Sharath, as usual, breaks it down for me, "Nobody can change the world, but you can change yourself. Your change, which happens within you. Then once you change yourself, the whole world will change. If you care for people, if you care for trees, if you care for animals, if you care for everything--caring is very important....once you care for others, that is the meaning of this life, you have to care for everyone then your practice will change. That is the purpose of your practice. Not only will you take, oh! ekapada, oh! kapotasana." He quips on, "You are so excited, everyday, you go here, oh I practice four times kapostasana...your purpose here is for kapotasana? Or to gain good knowledge, clarity within you? Kapotasna should help you get that. Not to grow your ego."

He concludes, "Whole practice is to change yourself." (Right, that's why he's the Boss.)

I cannot say that I will not call out the next person that cuts the morning line-up. But I will certainly look into my own frustrations, rather than attaching them to the actions of others. I will take responsibility that my defensiveness and ridiculous fear of loosing out adds to the negativity in the foyer. I will re-enter the waiting game after the moon day, not only refreshed from rest but also with the spirit of caring, not just for myself but for my fellow students as well. I will come into the space, not just prepared for practice, but practicing already. But enough about me. What if we were to do this together, how great would that be? How much quicker would we change the world?

(Aside: I hope that this article doesn't give any wrong ideas about ashtanga or yoga practice. What I am observing is not an issue of ashtanga yoga, it is an issue of the human condition. And moments like these are simply opportunities to deepen our practice. Ashtanga and Mysore often has a reputation for being extreme. Mostly, I feel both are extremely effective mirrors. What we choose to see, is wholly up to us.)

(27 January 2015)

It’s been a month, nearly. And I feel how overtime, things always find a balance. The change in the mood of the foyer at my time has noticeably shifted. More people seem conscious of the process and conscientious of each other. Some have stepped up to maintaining peace, others have chilled, and whoever else seems out for themselves each morning, well, the collective seem to bother little about them now. 

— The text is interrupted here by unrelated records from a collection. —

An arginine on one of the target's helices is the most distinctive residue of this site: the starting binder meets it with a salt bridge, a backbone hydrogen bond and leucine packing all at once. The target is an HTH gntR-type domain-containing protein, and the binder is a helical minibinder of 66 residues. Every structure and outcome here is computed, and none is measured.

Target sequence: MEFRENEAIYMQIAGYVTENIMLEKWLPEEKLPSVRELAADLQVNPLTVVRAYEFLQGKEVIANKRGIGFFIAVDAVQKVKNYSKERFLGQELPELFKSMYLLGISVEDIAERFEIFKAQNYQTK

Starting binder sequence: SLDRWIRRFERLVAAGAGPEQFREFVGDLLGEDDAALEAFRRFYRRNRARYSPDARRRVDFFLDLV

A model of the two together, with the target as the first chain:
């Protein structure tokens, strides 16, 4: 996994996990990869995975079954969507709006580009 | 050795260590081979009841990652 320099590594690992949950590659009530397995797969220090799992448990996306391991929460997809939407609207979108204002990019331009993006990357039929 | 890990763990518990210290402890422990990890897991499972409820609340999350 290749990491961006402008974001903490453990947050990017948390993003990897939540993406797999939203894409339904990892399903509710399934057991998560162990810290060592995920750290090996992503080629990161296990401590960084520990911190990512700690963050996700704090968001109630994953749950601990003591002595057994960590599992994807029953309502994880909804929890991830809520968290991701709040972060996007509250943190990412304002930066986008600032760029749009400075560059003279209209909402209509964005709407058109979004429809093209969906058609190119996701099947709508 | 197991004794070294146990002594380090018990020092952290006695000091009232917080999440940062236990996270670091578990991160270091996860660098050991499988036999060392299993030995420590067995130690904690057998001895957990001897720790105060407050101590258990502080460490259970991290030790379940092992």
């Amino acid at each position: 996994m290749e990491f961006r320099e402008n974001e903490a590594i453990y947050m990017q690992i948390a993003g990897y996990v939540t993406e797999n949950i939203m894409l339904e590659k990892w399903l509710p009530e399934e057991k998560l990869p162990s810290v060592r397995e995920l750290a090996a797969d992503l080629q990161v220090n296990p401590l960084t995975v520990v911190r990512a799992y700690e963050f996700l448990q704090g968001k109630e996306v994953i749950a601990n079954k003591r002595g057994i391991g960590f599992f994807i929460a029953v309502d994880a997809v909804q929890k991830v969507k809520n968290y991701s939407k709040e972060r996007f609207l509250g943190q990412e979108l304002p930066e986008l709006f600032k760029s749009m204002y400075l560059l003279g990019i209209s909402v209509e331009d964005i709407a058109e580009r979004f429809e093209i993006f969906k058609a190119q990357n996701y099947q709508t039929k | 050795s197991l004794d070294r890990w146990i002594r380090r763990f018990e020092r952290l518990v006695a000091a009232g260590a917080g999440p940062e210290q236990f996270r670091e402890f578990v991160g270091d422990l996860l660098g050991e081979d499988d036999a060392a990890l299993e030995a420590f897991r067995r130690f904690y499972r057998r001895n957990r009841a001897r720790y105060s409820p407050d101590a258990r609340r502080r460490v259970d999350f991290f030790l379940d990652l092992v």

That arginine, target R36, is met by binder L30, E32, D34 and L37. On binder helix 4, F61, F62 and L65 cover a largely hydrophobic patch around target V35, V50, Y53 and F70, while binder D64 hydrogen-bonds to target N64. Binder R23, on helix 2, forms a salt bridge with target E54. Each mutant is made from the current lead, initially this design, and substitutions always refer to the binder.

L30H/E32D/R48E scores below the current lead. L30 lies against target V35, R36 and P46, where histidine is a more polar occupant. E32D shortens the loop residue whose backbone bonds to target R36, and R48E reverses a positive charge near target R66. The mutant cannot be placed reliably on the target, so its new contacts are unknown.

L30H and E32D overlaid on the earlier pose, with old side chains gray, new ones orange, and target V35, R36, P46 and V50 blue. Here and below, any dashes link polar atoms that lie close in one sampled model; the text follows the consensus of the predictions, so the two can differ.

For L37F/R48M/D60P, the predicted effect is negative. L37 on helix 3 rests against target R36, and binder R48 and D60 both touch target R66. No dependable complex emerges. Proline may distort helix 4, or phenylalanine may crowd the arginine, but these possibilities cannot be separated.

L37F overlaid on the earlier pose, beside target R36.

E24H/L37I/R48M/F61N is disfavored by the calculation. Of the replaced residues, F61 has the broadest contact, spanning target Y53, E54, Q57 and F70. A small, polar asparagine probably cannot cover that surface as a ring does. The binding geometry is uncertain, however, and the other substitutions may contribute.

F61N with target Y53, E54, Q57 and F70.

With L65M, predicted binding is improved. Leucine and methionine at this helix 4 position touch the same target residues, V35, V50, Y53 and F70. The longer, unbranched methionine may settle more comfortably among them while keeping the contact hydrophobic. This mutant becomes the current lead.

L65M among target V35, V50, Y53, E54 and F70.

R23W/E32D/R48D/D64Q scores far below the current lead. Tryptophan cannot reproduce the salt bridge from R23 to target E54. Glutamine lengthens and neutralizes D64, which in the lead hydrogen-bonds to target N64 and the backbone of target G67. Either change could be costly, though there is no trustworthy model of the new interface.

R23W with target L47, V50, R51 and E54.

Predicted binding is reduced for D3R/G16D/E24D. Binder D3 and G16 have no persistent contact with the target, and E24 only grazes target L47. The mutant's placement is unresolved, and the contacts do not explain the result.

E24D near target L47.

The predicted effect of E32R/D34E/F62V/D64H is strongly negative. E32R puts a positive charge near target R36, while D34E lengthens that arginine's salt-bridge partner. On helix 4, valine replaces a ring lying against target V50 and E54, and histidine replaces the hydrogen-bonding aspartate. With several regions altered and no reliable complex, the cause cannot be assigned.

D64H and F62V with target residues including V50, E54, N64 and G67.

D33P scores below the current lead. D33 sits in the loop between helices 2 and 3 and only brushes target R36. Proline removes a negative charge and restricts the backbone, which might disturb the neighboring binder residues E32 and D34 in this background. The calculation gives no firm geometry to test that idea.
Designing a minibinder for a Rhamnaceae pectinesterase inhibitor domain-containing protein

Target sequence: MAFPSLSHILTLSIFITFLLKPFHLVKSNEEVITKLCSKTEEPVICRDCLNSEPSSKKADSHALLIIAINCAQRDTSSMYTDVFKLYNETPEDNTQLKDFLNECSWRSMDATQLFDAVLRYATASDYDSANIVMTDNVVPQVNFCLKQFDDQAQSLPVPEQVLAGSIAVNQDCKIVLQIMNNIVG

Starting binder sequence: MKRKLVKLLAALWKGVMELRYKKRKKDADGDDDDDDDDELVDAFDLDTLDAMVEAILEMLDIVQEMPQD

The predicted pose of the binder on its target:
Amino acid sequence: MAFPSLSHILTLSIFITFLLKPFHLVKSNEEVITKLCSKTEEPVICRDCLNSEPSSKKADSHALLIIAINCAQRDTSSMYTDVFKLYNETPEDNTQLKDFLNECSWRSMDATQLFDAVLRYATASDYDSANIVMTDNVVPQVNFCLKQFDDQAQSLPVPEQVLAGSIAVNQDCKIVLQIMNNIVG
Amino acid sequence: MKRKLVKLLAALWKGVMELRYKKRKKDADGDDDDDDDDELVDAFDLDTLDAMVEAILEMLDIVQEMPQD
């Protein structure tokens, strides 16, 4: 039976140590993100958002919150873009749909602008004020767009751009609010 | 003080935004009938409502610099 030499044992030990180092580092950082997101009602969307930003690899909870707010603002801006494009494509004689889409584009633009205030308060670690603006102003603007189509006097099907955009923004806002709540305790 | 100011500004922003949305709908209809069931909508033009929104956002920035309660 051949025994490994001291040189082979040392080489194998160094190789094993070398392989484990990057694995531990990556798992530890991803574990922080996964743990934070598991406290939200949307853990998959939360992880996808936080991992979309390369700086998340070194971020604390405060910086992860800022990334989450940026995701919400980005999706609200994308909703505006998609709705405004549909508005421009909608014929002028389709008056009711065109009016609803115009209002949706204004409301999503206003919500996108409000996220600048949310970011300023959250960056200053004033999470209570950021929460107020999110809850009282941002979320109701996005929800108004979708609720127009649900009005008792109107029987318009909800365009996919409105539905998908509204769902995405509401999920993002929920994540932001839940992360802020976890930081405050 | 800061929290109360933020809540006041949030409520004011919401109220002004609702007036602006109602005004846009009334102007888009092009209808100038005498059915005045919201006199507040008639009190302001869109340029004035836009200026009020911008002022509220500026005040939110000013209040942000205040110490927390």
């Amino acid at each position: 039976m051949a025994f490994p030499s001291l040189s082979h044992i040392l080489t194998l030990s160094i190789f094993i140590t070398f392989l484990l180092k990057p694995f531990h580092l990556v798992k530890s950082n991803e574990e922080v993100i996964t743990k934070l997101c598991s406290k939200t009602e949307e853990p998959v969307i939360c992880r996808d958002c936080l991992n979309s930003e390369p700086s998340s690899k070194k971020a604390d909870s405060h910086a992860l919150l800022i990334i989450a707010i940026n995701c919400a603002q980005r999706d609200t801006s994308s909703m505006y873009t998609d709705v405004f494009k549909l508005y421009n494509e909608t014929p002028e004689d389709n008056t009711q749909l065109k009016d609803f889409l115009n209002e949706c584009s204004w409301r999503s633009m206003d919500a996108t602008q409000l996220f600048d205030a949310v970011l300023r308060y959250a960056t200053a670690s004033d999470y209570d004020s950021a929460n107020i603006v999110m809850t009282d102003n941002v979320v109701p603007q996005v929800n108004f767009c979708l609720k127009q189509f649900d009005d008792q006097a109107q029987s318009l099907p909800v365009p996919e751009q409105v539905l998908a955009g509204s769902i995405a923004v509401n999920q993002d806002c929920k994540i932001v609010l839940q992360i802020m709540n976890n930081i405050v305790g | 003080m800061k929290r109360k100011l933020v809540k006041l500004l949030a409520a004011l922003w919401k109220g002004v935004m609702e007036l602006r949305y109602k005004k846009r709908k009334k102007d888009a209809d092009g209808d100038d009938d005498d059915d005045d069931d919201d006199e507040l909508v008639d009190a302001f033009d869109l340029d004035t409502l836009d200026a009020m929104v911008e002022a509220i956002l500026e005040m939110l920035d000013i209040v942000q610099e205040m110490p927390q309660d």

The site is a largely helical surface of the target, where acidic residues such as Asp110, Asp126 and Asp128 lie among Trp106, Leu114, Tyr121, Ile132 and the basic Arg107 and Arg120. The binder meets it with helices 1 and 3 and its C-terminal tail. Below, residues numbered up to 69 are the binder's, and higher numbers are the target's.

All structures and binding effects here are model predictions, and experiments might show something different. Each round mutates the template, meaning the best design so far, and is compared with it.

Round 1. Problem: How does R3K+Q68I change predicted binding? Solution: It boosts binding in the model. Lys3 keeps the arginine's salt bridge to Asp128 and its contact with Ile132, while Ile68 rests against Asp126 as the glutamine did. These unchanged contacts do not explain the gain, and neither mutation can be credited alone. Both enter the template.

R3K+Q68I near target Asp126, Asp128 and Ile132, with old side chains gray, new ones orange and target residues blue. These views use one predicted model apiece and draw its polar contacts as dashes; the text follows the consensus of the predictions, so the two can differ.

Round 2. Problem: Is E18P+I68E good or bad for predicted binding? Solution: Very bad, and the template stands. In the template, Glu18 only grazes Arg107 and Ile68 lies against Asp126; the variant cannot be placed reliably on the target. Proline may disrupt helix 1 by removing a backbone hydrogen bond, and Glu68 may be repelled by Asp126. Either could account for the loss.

I feel much more chill about the whole thing, having aired out my issue and trying to come into the space myself with a lightheartedness and excitement for practice. I remind myself each time I enter the room that everyone is like everyone else, eager to do the work, trying our best to find the yoga in it all. This I feel is a testament to how yoga does work, that the "citta vrittis" calm eventually and everyone finds their place in this heaving movement of practice around the KPJAYI shala.

I know as the month ends, old friends will go, new friends will come, and the cycle somehow continues. I hope that the energy of yoga before and after “practice” prevails, that we continue to be conscious and mindful not only of ourselves but of each other. That we bring the steadiness of the asana practice into the patience of the wait, that as tight as it might get in there, there is always room for everyone.


  1. Just wanted to say thanks for sharing! I'm working on 2nd series and just recently had a medical issue which has be working way off my "normal" practice. I have been feeling like I'm missing out when I got to Mysore and see my fellow yogis working and moving on and I'm feeling left behind as I'm doing chaturanga on my knees. So I just really enjoyed this & reread it several times. Thank you.

  2. Dear Clarissa, I can totally understand. It's really hard work to scale back. And it's tough on the ego, which wants to just push forwards. I think if we can face that, here in Mysore of all places, where the bar for "excellence" is past high and into unbelievable, then we're really practicing yoga! The strength that is getting built now--which is willpower--I feel will really serve us as we return (when it's right) to the intermediate practice fully! Thank you for commenting! I am glad it is resonating!